**WHAT IS EXPECTED**.
For each line below that holds "ApaG", return the line as it stands.

(EXERCISE INPUTS)

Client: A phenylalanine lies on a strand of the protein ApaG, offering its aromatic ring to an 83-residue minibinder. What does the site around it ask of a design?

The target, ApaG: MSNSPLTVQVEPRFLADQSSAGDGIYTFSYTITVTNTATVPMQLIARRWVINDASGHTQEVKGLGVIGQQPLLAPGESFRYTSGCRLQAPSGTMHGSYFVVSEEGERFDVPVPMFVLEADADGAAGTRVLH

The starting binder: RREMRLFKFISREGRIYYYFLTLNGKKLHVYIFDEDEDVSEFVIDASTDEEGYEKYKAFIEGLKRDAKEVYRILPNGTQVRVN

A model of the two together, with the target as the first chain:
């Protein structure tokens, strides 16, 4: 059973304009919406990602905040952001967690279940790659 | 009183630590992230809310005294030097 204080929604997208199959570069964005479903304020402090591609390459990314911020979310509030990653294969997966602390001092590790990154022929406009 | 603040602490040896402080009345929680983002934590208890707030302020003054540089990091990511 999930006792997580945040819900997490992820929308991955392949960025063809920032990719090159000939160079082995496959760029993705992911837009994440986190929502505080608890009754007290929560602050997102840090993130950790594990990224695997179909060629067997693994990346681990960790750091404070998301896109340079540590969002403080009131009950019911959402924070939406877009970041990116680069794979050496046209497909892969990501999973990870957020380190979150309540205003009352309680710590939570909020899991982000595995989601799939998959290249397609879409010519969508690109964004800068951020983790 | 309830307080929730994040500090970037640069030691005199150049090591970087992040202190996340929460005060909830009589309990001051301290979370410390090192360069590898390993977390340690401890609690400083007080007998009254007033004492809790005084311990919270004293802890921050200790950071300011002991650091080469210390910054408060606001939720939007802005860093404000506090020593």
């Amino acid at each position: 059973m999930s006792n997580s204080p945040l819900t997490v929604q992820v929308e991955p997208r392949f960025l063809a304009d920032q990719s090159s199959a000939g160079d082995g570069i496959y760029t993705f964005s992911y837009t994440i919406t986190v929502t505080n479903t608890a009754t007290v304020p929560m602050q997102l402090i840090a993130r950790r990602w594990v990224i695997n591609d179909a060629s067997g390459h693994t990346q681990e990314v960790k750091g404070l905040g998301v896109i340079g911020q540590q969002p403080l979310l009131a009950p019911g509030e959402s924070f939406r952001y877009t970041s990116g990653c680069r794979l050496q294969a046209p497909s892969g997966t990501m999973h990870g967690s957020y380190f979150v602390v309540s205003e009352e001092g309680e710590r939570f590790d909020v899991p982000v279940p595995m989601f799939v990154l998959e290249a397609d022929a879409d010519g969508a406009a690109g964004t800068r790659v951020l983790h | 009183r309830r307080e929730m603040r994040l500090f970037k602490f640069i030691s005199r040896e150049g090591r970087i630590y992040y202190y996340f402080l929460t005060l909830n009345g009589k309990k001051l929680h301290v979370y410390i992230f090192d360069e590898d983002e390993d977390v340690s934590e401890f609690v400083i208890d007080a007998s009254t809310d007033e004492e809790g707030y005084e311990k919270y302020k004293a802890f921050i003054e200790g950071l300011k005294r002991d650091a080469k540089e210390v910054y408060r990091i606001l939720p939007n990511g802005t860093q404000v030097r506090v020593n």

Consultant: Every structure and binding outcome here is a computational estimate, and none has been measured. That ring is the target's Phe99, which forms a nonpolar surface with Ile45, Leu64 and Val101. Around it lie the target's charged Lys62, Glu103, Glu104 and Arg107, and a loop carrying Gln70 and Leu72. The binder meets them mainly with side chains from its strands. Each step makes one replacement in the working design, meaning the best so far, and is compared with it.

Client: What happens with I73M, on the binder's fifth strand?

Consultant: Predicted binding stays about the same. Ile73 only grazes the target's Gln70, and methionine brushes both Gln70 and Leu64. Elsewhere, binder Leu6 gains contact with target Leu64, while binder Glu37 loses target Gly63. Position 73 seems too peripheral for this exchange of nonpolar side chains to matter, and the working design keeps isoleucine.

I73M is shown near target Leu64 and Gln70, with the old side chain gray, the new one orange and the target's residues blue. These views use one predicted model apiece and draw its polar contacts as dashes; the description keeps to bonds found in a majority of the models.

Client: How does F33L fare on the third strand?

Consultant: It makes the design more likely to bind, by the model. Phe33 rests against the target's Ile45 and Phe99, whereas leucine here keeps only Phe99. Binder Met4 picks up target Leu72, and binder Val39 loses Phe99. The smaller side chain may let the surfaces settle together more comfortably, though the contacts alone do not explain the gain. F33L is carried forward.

(End EXERCISE INPUTS)

**RESULT**.
Client: A phenylalanine lies on a strand of the protein ApaG, offering its aromatic ring to an 83-residue minibinder. What does the site around it ask of a design?
The target, ApaG: MSNSPLTVQVEPRFLADQSSAGDGIYTFSYTITVTNTATVPMQLIARRWVINDASGHTQEVKGLGVIGQQPLLAPGESFRYTSGCRLQAPSGTMHGSYFVVSEEGERFDVPVPMFVLEADADGAAGTRVLH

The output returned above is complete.